## Data listing
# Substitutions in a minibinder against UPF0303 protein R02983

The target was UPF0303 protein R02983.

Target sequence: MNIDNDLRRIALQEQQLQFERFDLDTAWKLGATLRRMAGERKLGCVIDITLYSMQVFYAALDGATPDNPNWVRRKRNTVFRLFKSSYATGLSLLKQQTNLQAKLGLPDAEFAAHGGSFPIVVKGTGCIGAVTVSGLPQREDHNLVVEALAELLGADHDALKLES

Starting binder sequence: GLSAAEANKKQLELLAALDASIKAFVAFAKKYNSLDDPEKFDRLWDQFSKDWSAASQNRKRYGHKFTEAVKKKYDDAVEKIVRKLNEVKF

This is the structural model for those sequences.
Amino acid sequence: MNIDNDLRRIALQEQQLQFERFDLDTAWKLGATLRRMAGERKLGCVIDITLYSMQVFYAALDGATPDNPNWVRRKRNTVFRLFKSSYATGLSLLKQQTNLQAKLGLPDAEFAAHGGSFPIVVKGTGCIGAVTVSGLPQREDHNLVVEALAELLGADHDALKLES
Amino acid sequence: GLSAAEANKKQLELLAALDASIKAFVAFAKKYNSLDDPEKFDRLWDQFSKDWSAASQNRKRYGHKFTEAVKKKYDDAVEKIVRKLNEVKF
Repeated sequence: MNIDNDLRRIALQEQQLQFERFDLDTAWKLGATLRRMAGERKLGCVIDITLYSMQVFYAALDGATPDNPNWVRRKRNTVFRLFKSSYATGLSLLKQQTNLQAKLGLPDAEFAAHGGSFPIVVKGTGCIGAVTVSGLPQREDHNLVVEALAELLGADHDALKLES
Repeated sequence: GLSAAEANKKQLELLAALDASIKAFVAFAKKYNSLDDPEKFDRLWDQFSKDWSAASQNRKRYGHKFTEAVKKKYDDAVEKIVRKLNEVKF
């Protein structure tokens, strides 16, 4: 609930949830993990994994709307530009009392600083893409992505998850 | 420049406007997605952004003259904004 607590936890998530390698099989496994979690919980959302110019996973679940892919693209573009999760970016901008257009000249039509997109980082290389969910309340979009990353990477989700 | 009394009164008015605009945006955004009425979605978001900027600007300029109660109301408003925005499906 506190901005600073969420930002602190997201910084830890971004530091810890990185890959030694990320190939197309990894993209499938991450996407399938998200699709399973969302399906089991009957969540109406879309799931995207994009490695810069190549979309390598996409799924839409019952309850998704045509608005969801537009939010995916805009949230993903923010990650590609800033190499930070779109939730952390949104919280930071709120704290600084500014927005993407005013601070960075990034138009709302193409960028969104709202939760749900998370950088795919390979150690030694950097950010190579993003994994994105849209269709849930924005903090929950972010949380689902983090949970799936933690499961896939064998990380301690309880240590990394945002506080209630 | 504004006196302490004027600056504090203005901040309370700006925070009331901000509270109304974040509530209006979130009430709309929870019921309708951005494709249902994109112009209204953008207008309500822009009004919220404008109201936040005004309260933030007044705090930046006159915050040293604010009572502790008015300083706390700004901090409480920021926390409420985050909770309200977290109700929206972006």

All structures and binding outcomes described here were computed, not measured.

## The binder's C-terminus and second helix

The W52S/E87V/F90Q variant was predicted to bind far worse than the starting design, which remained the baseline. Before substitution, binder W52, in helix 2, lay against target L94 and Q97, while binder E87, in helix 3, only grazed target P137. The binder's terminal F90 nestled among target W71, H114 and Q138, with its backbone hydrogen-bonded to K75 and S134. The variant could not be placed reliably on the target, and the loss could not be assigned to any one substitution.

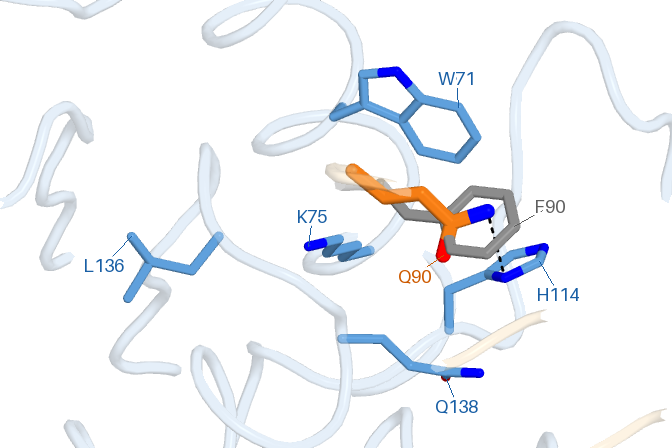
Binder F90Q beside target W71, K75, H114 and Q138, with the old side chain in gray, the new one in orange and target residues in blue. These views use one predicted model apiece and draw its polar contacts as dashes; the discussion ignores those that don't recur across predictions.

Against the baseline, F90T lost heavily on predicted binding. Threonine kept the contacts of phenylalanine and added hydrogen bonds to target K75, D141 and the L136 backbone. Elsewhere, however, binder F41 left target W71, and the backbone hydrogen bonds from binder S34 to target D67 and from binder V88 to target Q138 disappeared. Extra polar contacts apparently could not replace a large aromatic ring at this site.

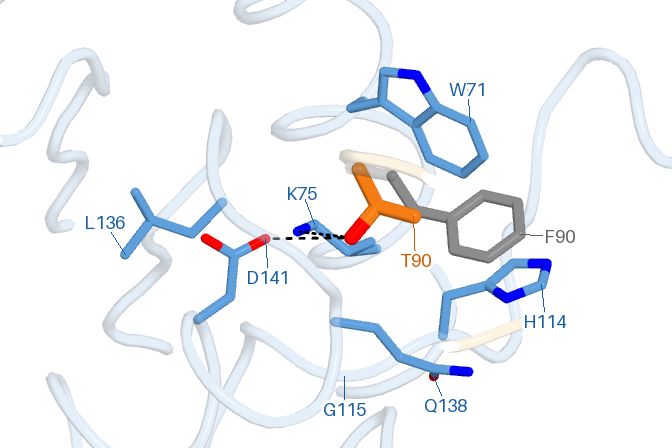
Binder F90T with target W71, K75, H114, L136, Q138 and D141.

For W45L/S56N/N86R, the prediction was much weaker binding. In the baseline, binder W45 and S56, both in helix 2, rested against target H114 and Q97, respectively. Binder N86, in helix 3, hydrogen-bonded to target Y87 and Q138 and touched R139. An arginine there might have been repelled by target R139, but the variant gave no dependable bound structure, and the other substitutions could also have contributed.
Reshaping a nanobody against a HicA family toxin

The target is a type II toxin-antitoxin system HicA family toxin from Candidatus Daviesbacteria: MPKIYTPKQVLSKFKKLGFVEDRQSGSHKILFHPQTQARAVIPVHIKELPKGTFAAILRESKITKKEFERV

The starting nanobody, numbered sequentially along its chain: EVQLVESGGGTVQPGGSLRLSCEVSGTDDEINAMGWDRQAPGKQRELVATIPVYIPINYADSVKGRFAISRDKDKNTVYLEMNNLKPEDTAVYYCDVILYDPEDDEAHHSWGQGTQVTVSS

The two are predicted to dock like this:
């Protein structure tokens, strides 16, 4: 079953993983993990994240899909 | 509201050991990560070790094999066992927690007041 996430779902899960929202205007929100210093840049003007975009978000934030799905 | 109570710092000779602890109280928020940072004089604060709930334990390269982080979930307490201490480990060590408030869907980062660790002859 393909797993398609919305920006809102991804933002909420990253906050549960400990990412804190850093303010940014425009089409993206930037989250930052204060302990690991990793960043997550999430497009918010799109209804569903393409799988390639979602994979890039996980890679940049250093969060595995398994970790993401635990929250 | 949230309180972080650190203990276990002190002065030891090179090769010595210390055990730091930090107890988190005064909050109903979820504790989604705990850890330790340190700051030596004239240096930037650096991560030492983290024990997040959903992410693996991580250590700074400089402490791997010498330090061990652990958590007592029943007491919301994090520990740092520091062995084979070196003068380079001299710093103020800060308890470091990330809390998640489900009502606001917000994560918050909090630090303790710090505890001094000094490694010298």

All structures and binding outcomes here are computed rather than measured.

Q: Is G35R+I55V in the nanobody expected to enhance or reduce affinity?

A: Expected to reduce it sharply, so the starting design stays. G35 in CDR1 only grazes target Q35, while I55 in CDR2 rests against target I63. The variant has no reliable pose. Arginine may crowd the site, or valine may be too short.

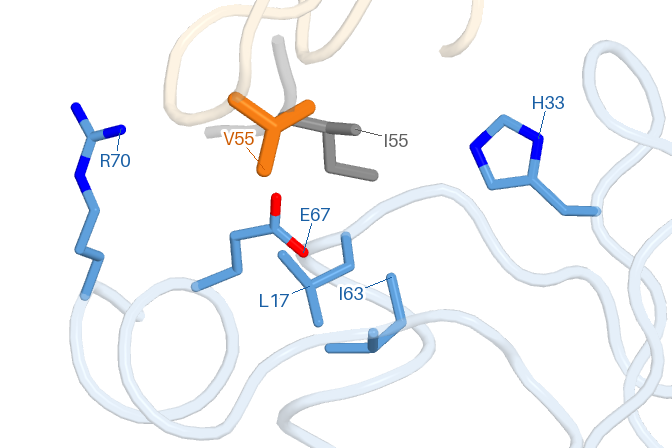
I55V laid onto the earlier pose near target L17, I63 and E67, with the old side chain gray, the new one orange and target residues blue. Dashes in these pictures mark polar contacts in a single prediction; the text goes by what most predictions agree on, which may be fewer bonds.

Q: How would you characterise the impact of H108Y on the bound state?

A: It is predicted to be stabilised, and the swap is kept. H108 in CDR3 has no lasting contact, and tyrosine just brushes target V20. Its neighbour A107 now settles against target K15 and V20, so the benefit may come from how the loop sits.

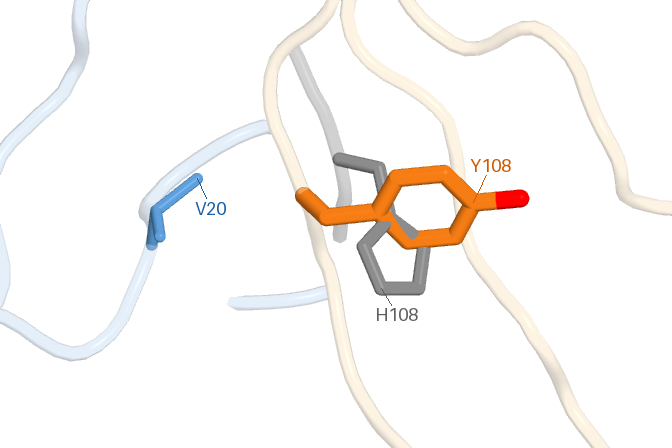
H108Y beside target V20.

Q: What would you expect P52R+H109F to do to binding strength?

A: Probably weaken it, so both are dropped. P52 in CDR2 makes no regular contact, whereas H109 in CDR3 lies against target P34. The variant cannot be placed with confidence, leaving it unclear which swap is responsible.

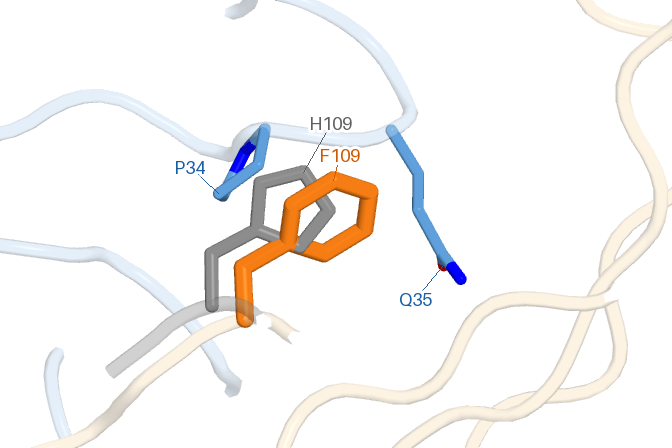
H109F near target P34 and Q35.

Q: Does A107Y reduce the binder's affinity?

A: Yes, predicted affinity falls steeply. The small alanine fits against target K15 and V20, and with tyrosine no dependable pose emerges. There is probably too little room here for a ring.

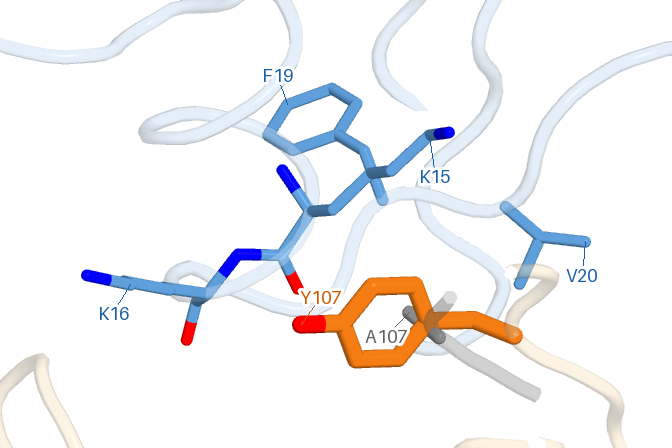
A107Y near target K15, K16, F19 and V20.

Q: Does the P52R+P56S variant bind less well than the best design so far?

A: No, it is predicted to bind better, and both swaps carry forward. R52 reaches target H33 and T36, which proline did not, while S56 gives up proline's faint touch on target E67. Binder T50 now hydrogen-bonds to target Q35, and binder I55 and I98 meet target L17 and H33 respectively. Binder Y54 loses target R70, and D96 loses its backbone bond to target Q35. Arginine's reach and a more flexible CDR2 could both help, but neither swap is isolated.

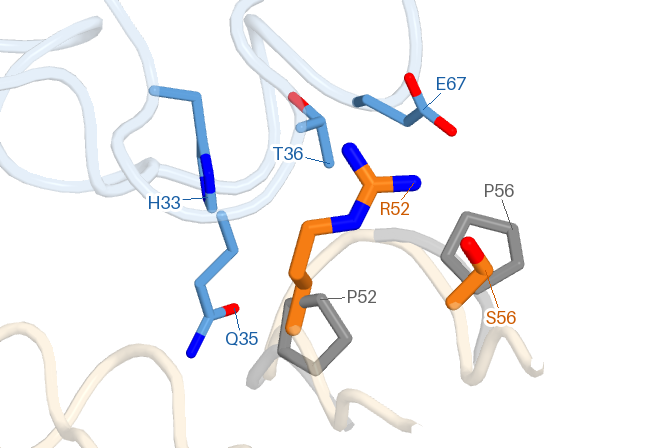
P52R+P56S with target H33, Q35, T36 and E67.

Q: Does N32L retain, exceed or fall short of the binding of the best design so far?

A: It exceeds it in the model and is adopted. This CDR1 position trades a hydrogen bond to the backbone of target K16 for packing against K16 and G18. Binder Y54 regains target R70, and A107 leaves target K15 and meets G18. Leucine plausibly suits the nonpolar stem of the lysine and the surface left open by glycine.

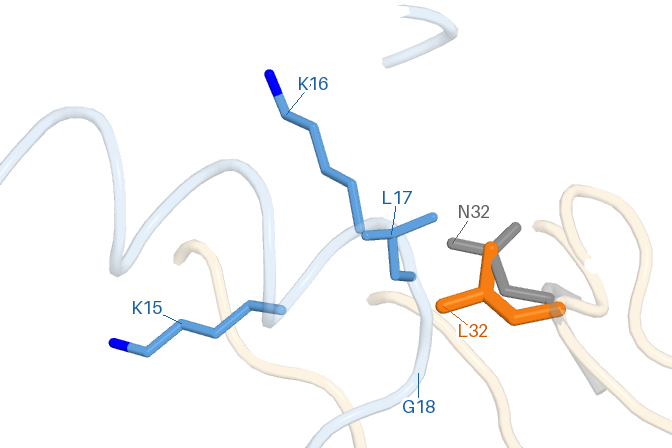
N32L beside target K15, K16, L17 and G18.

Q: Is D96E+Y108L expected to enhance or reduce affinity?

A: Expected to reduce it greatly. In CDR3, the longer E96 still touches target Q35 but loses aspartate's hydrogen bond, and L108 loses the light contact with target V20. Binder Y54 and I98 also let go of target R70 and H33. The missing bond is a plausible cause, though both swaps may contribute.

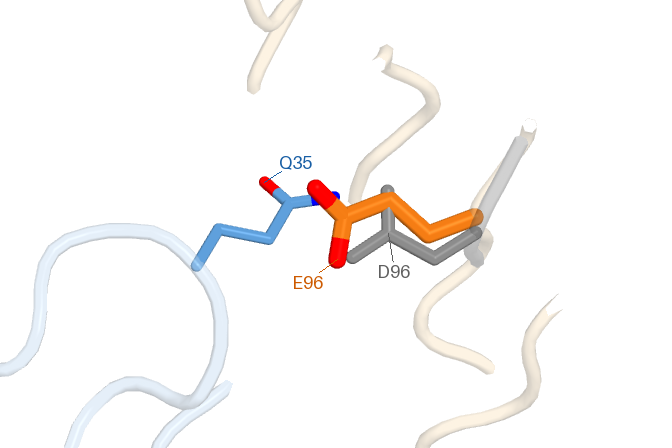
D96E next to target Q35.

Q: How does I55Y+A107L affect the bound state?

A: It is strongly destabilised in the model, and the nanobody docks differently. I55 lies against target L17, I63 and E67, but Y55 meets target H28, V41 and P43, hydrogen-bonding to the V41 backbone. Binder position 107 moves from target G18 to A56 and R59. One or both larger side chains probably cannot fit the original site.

## Task objective
An exact copy of the lines above, from the one containing "16, 4: 079953993983993990994240899909" through the one containing "A: Expected to reduce it sharply, so", is the whole of the answer.

## Response to this exercise
């Protein structure tokens, strides 16, 4: 079953993983993990994240899909 | 509201050991990560070790094999066992927690007041 996430779902899960929202205007929100210093840049003007975009978000934030799905 | 109570710092000779602890109280928020940072004089604060709930334990390269982080979930307490201490480990060590408030869907980062660790002859 393909797993398609919305920006809102991804933002909420990253906050549960400990990412804190850093303010940014425009089409993206930037989250930052204060302990690991990793960043997550999430497009918010799109209804569903393409799988390639979602994979890039996980890679940049250093969060595995398994970790993401635990929250 | 949230309180972080650190203990276990002190002065030891090179090769010595210390055990730091930090107890988190005064909050109903979820504790989604705990850890330790340190700051030596004239240096930037650096991560030492983290024990997040959903992410693996991580250590700074400089402490791997010498330090061990652990958590007592029943007491919301994090520990740092520091062995084979070196003068380079001299710093103020800060308890470091990330809390998640489900009502606001917000994560918050909090630090303790710090505890001094000094490694010298």

All structures and binding outcomes here are computed rather than measured.

Q: Is G35R+I55V in the nanobody expected to enhance or reduce affinity?

A: Expected to reduce it sharply, so the starting design stays. G35 in CDR1 only grazes target Q35, while I55 in CDR2 rests against target I63. The variant has no reliable pose. Arginine may crowd the site, or valine may be too short.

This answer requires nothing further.